Sie kannte das Stück in- und auswendig – die fünfundvierzig Takte, den Tempowechsel im Mittelteil –, den Stil und die Klangfarbe, die an Gärten des 19 . Jahrhunderts und Mädchen in weißen Kleidern denken ließen. Anklänge an Debussy und Satie und Dukas.
    Und um die Noten A, C, D und E herum konstruiert.
    Meredith vergaß für einen Moment, wo sie war, und stellte sich vor, wie ihre Finger über die Tasten glitten. Es gab nur noch die Musik. A, C, D und E. Das abschließende unterteilte Arpeggio, der verklingende Schlussakkord.
    Sie lehnte sich zurück. Alles gehörte irgendwie zusammen, keine Frage.
    Aber was zum Teufel hat es zu bedeuten?

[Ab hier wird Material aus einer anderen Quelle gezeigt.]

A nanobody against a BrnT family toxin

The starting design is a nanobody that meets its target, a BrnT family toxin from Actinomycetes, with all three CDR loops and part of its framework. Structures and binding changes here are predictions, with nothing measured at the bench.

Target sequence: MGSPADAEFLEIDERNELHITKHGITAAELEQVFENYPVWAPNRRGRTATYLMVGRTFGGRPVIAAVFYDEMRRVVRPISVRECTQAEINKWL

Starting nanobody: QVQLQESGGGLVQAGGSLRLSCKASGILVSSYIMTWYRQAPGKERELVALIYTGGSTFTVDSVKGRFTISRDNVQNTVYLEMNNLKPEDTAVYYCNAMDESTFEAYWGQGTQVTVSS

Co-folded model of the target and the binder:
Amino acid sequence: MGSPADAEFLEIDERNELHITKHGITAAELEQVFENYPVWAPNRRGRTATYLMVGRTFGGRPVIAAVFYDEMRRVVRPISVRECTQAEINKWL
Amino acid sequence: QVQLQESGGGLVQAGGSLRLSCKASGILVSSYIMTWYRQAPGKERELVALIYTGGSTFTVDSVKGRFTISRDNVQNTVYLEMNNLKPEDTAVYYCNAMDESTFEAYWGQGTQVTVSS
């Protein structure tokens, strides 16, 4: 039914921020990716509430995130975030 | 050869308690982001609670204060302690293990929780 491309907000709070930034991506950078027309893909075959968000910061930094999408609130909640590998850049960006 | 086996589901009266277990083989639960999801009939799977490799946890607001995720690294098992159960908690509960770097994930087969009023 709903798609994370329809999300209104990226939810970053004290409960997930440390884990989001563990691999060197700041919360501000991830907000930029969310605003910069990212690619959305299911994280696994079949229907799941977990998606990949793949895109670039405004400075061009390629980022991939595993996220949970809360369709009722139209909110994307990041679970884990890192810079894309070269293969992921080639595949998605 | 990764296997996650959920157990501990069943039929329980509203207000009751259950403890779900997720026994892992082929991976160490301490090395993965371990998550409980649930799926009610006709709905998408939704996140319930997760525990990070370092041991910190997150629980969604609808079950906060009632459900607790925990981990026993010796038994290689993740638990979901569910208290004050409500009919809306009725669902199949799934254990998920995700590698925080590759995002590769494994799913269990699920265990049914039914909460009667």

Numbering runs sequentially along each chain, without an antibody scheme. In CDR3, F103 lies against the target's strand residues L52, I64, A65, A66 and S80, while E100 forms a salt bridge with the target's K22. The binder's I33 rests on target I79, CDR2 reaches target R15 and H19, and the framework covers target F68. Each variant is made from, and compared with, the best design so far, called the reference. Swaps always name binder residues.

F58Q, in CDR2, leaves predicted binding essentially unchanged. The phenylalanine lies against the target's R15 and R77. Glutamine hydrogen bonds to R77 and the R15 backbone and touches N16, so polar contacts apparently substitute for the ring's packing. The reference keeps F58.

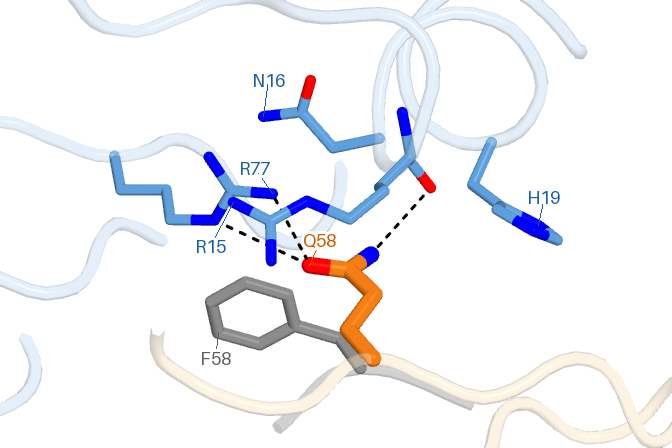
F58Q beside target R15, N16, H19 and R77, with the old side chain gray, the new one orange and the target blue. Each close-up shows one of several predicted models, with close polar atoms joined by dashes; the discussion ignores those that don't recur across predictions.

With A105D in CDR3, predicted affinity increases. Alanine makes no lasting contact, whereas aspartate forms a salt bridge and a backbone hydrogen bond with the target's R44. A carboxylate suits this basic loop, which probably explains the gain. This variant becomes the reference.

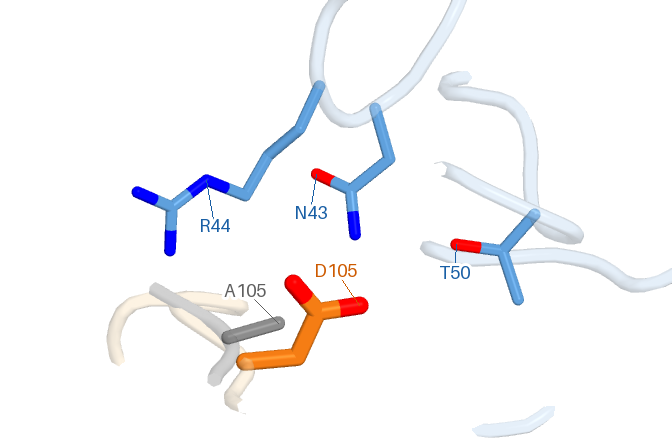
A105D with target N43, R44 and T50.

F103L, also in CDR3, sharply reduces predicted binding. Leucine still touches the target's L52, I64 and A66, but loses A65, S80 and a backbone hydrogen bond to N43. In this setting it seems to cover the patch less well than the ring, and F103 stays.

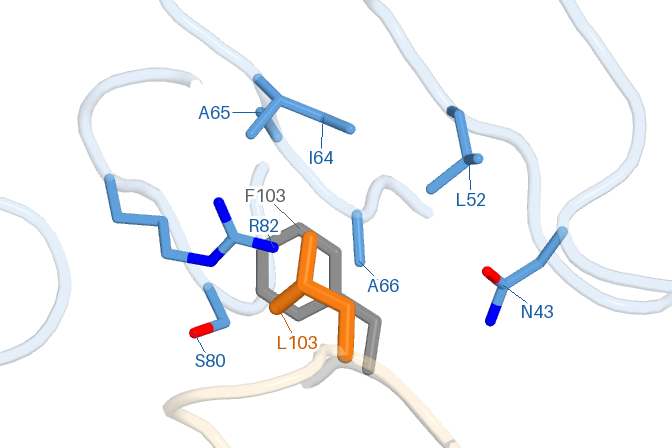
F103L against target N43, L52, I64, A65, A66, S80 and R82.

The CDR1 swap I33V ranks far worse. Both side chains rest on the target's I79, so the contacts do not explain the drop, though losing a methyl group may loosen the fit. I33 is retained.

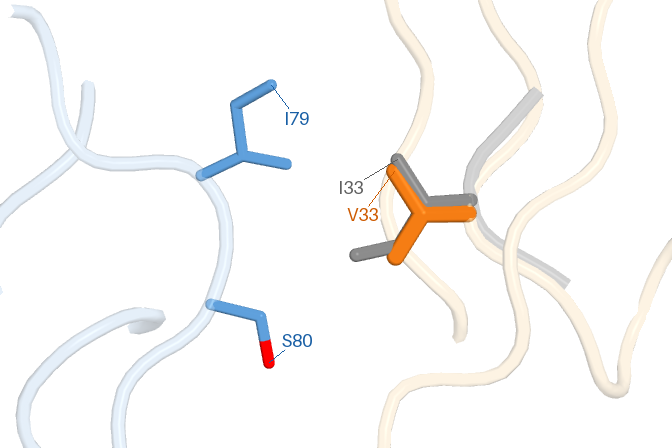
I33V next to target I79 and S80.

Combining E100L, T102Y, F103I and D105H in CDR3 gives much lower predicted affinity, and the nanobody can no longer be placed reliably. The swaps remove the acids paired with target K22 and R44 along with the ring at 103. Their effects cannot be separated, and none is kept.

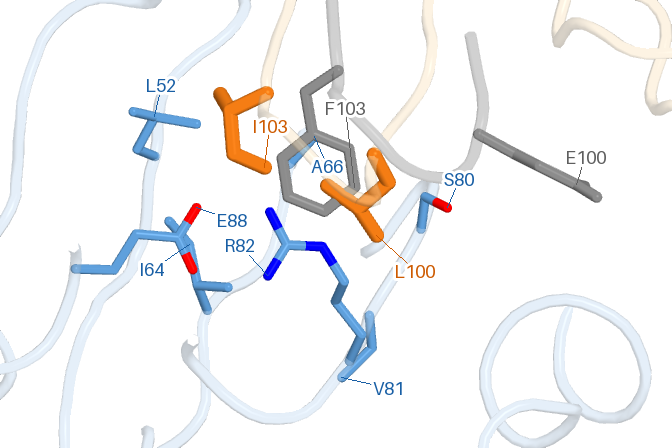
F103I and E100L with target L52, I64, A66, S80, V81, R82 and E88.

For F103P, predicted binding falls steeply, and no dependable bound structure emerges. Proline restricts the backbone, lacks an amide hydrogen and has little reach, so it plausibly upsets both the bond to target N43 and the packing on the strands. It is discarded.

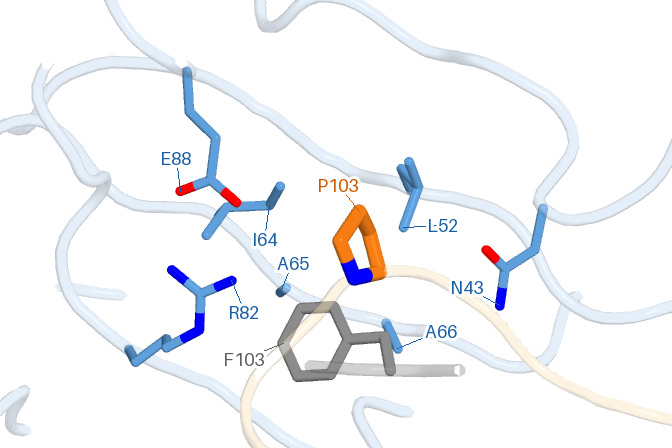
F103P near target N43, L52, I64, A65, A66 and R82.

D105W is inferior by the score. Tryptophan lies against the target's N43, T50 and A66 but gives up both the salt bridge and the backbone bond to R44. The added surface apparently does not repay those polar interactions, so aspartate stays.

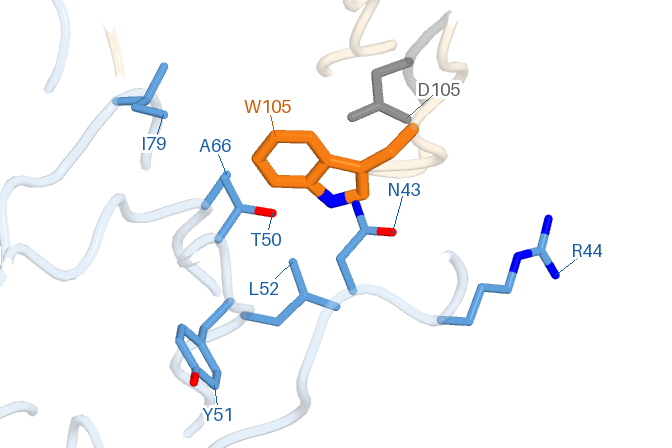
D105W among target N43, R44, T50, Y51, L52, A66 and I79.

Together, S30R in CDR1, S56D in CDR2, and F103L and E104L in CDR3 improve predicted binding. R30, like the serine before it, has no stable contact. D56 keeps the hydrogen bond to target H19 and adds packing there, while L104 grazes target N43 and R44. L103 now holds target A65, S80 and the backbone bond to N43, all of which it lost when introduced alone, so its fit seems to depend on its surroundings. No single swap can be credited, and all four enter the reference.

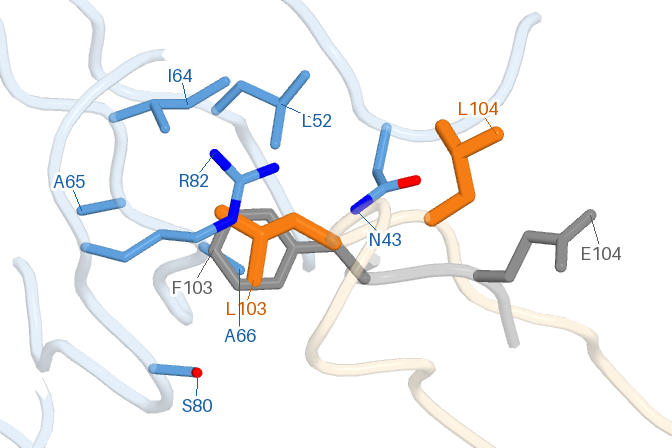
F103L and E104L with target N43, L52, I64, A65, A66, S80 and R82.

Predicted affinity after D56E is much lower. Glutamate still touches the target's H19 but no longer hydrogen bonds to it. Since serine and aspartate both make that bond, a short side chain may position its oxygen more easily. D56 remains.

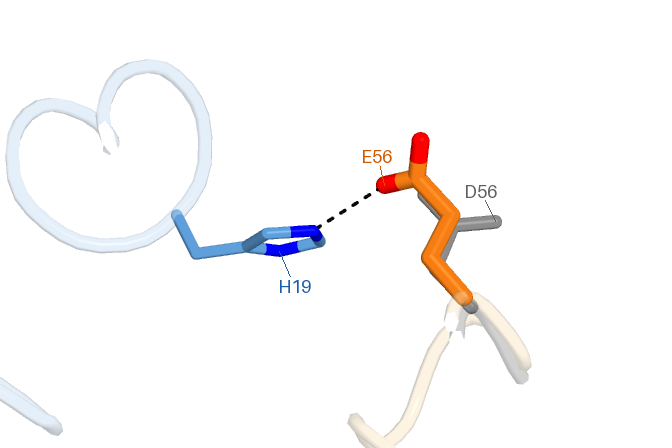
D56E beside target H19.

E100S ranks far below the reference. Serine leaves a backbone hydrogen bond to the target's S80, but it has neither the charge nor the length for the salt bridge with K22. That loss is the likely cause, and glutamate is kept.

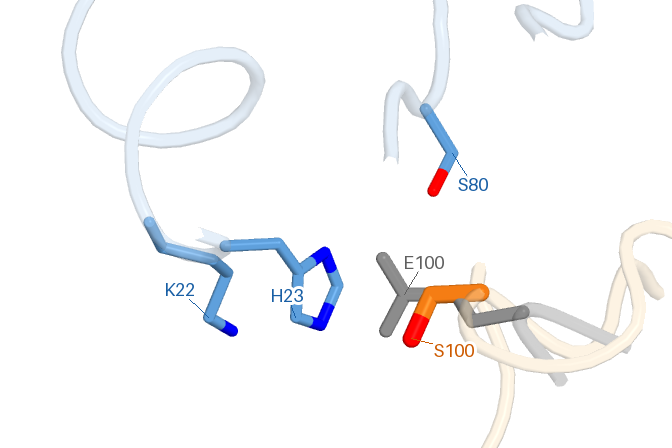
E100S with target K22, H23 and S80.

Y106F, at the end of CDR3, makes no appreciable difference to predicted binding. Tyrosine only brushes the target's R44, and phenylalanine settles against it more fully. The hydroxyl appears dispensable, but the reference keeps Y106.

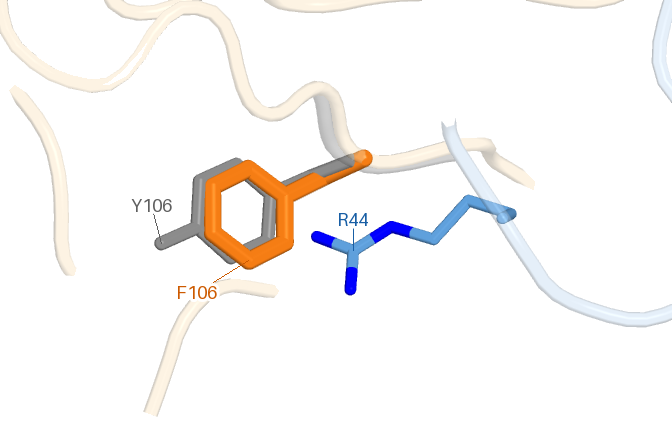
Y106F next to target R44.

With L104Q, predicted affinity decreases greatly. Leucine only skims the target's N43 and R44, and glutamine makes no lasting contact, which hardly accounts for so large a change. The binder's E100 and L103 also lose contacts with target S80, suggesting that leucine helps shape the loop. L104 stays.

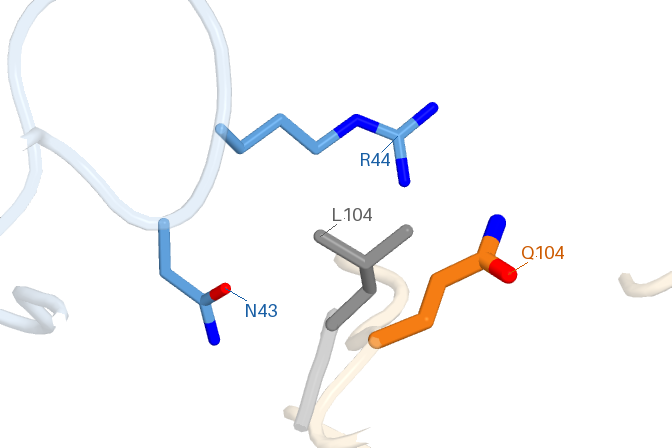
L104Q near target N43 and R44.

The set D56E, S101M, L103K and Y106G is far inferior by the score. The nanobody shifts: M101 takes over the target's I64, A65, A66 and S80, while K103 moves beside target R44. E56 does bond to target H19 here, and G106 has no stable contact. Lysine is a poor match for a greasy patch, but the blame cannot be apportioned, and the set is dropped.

    Meredith fühlte sich nach Milwaukee zurückversetzt, in Miss Bridges Musikunterricht an der Highschool, wie diese immer wieder dasselbe Mantra wiederholt hatte. Ein Lächeln erschien auf ihren Lippen. »Eine Oktave besteht aus zwölf plus eins chromatischen Tönen.« Sie hörte förmlich die Stimme der Lehrerin im Kopf. »Die Halbtöne und die Ganztöne sind die Bausteine der diatonischen Tonleiter. In der diatonischen Tonleiter gibt es acht Töne, in der pentatonischen fünf. Der erste, dritte und fünfte Ton der diatonischen Tonleiter sind die Bausteine der Grundakkorde, die Formel für Vollkommenheit, für Schönheit.«
    Meredith ließ die Erinnerungen in sich aufsteigen, ihre Gedanken von ihnen leiten. Musik und Mathematik, auf der Suche nach Verbindungen, nicht nach Zufällen. Sie tippte FIBONACCI ins Suchfeld. Sah neue Worte vor ihren Augen auftauchen. Zu Beginn des 13 . Jahrhunderts entwickelte Leonardo da Pisa, bekannt als Fibonacci, eine mathematische Theorie, in der Zahlen eine bestimmte Folge bildeten. Nach zwei Anfangswerten ist jede weitere Zahl die Summe ihrer beiden Vorgänger.
    0 , 1 , 1 , 2 , 3 , 5 , 8 , 13 , 21 , 34 , 55 , 89 , 144 , 233 , 377 .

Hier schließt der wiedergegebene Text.